Assignment: Check every line of the entries for the string "against" and return the ones that contain it.

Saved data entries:
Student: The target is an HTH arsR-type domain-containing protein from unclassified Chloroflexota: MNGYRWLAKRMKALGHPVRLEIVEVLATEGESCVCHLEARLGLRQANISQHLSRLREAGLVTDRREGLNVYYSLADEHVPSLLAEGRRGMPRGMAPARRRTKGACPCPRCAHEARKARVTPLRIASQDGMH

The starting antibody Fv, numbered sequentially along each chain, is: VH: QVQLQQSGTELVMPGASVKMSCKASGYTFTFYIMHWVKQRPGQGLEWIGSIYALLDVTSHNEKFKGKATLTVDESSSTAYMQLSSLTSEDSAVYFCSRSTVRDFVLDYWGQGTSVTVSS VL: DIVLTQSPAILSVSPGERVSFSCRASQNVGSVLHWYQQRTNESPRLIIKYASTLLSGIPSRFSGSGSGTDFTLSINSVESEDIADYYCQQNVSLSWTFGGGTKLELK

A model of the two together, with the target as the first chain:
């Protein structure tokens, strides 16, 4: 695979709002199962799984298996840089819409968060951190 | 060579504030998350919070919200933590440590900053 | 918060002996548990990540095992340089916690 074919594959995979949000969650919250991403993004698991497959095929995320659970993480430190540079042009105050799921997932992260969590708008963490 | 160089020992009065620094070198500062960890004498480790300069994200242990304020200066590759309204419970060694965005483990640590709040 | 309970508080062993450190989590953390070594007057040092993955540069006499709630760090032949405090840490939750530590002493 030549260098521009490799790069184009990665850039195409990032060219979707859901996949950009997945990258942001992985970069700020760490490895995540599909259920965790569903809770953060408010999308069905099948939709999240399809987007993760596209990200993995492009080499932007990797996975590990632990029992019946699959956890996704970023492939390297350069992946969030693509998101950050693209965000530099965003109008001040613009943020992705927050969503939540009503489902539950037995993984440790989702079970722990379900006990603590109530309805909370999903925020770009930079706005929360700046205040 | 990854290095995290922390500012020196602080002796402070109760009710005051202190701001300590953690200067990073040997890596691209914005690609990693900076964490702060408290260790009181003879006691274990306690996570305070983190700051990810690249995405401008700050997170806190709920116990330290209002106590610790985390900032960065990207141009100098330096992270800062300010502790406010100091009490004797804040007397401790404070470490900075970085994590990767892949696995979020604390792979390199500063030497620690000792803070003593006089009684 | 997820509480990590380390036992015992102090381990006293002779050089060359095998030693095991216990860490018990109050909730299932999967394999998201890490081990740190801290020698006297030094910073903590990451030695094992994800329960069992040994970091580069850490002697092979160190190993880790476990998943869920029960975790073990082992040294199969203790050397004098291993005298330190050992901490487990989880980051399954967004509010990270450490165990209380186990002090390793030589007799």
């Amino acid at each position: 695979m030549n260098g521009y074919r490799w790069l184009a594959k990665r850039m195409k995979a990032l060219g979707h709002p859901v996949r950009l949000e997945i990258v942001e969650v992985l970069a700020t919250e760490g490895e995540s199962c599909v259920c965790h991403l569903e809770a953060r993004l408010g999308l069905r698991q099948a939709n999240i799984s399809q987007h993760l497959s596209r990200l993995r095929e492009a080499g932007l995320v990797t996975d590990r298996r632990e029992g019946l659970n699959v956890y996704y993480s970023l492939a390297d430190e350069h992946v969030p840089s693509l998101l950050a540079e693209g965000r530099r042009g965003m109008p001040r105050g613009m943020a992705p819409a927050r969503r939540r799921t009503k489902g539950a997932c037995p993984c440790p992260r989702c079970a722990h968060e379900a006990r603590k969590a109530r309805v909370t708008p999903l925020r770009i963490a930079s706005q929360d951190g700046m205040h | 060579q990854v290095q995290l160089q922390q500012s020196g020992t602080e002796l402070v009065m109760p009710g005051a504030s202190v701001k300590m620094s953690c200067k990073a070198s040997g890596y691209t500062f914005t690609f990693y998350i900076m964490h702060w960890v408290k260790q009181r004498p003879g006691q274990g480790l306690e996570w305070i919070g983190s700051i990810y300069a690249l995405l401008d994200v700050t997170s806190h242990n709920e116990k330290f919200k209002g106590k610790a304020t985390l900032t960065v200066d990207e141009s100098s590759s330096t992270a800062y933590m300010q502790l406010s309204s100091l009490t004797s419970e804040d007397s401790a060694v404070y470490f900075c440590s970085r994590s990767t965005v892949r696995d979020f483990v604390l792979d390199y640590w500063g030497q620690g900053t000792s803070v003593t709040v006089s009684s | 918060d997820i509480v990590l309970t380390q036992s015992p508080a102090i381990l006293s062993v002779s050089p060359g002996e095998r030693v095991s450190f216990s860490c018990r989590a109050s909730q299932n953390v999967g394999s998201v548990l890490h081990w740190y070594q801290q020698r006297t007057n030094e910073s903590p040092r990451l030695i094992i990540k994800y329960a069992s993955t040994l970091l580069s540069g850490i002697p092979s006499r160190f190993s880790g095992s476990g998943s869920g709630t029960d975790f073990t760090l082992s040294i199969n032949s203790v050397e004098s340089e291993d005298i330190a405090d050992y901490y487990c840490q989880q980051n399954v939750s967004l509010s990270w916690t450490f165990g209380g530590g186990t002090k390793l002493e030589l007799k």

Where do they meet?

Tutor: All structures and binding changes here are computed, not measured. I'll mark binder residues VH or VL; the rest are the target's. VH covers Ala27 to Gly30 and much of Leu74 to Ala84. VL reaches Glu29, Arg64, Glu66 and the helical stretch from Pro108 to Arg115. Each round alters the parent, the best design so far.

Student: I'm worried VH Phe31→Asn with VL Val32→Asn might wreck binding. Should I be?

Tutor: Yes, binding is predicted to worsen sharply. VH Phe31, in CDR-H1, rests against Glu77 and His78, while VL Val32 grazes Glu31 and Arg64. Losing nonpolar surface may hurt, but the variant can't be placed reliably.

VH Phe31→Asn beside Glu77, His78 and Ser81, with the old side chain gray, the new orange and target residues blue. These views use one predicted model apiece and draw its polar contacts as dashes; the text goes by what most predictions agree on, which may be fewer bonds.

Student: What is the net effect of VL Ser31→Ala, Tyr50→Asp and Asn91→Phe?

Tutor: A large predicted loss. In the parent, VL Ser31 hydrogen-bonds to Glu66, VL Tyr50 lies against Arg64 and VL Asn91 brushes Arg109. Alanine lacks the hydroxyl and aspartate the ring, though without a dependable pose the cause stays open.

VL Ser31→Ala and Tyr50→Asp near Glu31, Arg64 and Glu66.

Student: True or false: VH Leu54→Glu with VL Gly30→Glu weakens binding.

Final answer:
Tutor: Yes, binding is predicted to worsen sharply. VH Phe31, in CDR-H1, rests against Glu77 and His78, while VL Val32 grazes Glu31 and Arg64. Losing nonpolar surface may hurt, but the variant can't be placed reliably.
Tutor: A large predicted loss. In the parent, VL Ser31 hydrogen-bonds to Glu66, VL Tyr50 lies against Arg64 and VL Asn91 brushes Arg109. Alanine lacks the hydroxyl and aspartate the ring, though without a dependable pose the cause stays open.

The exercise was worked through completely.